La propaganda nordcoreana ha messo al bando le canzoni della resistenza. Nell’attesa dell’annunciato concerto a Pyongyang della band slovena Laibach per celebrare il sessantesimo anniversario dell’indipendenza dal Giappone, le attenzioni del regime si concentrano sulla censura della musica. Non si tratta soltanto del K-pop sudcoreano o di album occidentali. La scure dei censori si sta abbattendo anche sui brani nordcoreani che potrebbero insinuare nei cittadini l’idea della protesta o della critica. Un tentativo apparente di evitare ipotetiche tensioni e instabilità politica.

Le ultime direttive diramate dal Dipartimento di Propaganda includono una nuova lista di canzoni proibite. Secondo quanto riportano fonti citate dal Daily NK, sito vicino all’ambiente degli esuli e dei rifugiati nordcoreani, i divieti comprendono anche colonne sonore di film girati in Corea del Nord. Tra i brani menzionati, alcuni fanno parte delle musiche di Im Kkeok Jeong, produzione che racconta la storia di un eroe contadino del XVI secolo, la cui figura può essere accostata a quella di Robin Hood.

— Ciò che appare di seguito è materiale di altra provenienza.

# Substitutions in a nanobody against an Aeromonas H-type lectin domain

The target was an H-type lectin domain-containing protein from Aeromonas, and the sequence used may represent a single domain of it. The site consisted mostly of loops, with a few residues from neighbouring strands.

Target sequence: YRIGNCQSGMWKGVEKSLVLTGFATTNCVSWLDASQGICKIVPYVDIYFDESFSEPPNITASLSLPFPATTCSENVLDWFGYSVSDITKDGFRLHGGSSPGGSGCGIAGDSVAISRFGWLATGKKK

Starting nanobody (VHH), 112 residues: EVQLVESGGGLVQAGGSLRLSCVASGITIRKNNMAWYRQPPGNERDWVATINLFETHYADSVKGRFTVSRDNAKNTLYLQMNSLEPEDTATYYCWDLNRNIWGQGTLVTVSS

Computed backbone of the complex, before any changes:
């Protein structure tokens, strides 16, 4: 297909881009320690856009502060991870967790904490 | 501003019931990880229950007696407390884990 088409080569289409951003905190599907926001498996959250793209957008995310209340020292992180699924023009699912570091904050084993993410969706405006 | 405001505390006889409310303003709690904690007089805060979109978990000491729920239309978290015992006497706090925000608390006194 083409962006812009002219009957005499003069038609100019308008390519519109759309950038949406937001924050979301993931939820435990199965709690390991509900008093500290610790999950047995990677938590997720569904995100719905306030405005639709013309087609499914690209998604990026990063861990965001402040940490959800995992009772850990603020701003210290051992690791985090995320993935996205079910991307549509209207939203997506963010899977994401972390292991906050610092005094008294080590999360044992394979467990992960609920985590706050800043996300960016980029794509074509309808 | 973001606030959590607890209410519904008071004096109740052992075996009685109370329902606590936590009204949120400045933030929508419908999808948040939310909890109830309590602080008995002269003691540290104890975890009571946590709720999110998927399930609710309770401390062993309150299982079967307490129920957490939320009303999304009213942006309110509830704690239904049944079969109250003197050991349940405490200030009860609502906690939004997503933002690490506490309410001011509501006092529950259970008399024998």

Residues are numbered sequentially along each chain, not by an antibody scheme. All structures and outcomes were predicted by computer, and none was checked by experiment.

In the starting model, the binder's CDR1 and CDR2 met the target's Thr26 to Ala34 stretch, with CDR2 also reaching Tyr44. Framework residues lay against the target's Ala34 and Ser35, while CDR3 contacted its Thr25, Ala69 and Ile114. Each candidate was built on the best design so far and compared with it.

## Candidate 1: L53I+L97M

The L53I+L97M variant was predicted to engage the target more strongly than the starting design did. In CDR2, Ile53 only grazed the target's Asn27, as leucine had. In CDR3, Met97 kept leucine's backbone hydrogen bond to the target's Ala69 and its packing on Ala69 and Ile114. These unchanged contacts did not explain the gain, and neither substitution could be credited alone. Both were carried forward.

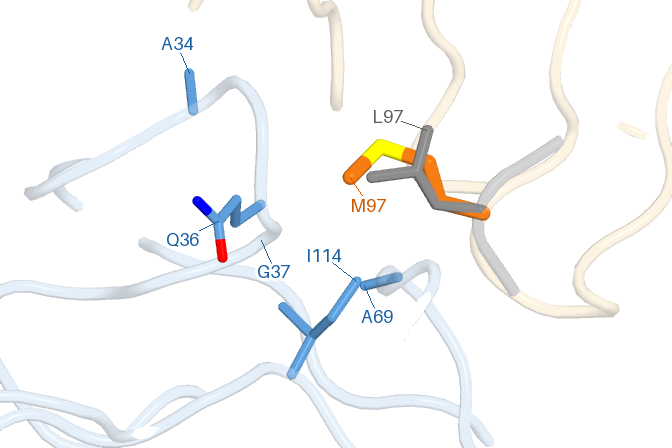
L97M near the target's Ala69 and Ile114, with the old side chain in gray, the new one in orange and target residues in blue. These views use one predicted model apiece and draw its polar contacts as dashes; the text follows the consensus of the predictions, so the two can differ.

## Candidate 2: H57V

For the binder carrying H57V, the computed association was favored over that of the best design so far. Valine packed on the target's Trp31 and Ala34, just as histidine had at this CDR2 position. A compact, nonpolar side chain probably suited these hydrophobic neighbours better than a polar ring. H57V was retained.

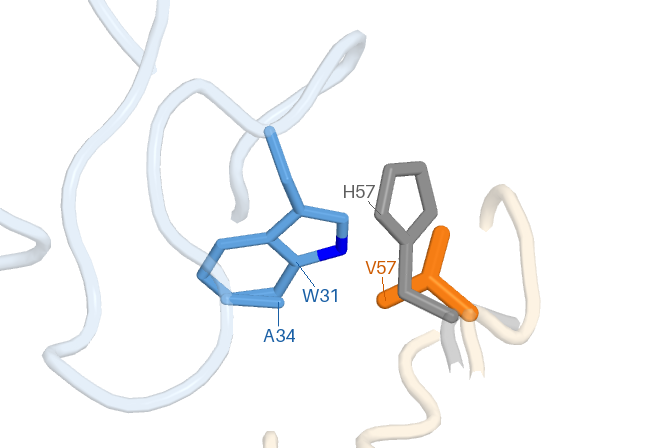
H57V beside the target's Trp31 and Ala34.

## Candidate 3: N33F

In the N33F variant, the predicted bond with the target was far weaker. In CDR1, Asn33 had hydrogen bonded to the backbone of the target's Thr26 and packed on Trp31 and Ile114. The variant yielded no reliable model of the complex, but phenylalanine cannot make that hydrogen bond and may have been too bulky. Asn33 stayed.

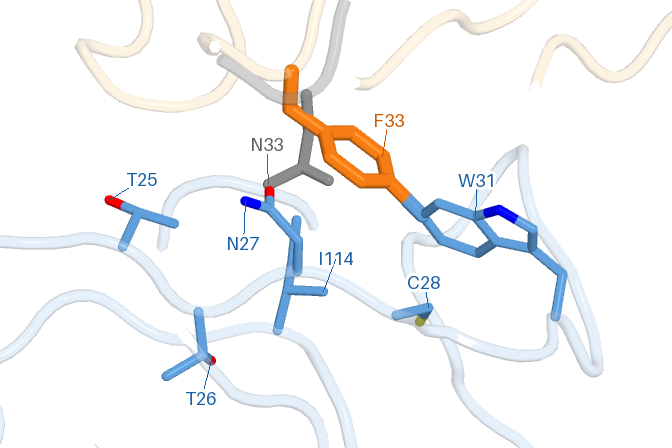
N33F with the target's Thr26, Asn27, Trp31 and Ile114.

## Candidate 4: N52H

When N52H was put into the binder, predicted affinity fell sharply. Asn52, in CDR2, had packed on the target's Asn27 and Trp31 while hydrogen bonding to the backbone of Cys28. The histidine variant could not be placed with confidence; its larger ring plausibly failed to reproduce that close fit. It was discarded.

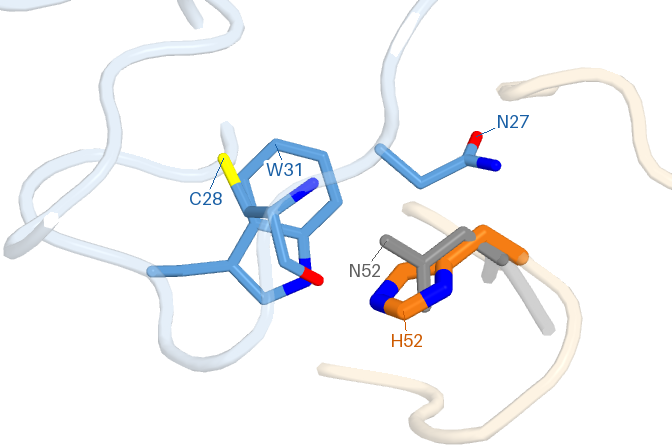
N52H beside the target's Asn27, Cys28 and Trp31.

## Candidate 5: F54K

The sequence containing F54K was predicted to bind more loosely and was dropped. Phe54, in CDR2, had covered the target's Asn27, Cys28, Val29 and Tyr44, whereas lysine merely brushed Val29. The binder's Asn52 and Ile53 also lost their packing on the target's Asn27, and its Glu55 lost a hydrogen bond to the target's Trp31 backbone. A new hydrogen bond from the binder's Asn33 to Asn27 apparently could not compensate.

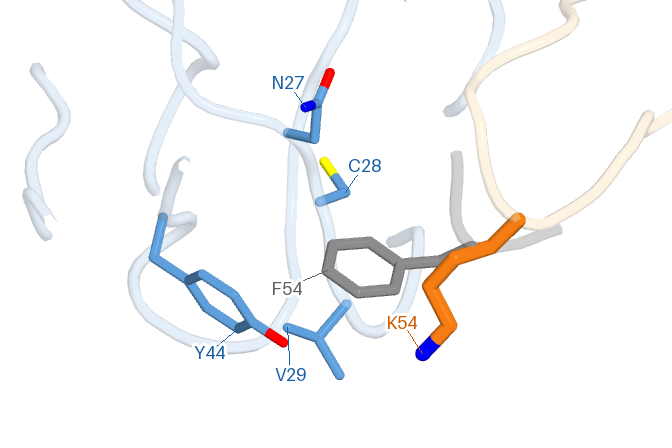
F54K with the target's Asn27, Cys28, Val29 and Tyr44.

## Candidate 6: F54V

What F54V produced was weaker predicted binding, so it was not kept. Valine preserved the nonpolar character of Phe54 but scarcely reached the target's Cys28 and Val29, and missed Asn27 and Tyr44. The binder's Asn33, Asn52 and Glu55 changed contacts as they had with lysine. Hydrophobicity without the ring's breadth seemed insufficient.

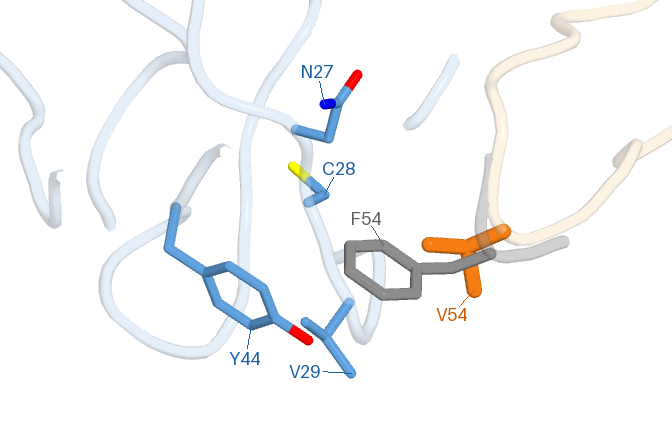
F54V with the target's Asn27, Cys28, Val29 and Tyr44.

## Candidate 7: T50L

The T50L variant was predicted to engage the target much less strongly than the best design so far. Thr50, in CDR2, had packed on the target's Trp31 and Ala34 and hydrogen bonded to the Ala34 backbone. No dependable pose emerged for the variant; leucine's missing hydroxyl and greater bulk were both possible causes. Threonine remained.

Un brano come “Entrate in azione fratelli“, spiega il sito, è infatti ritenuto quanto meno pericoloso con strofe che parlano di lacrime e sangue o di genitori e bambini impoveriti. E per questo già anni fa era stato inserito nella lista nera. Le situazioni cantate possono infatti essere messe a paragone con le condizioni della popolazione. Lo stesso vale per un’altra canzone, Vendetta, il cui titolo e contenuto non sono graditi alla propaganda. Pertanto non vanno soltanto vietate, ma distrutte. Gli incaricati del governo, continua il resoconto, sequestrano cassette e cd per poi bruciarli. Non senza qualche attrito con la popolazione. Soprattutto perché per diversi nordcoreani è difficile capire la regione per la quale una canzone prodotta nel Paese dovrebbe essere vietata. L’effetto indesiderato di tali misure è, inoltre, il rinnovato interesse per canzoni della tradizione che, altrimenti, sarebbero state dimenticate.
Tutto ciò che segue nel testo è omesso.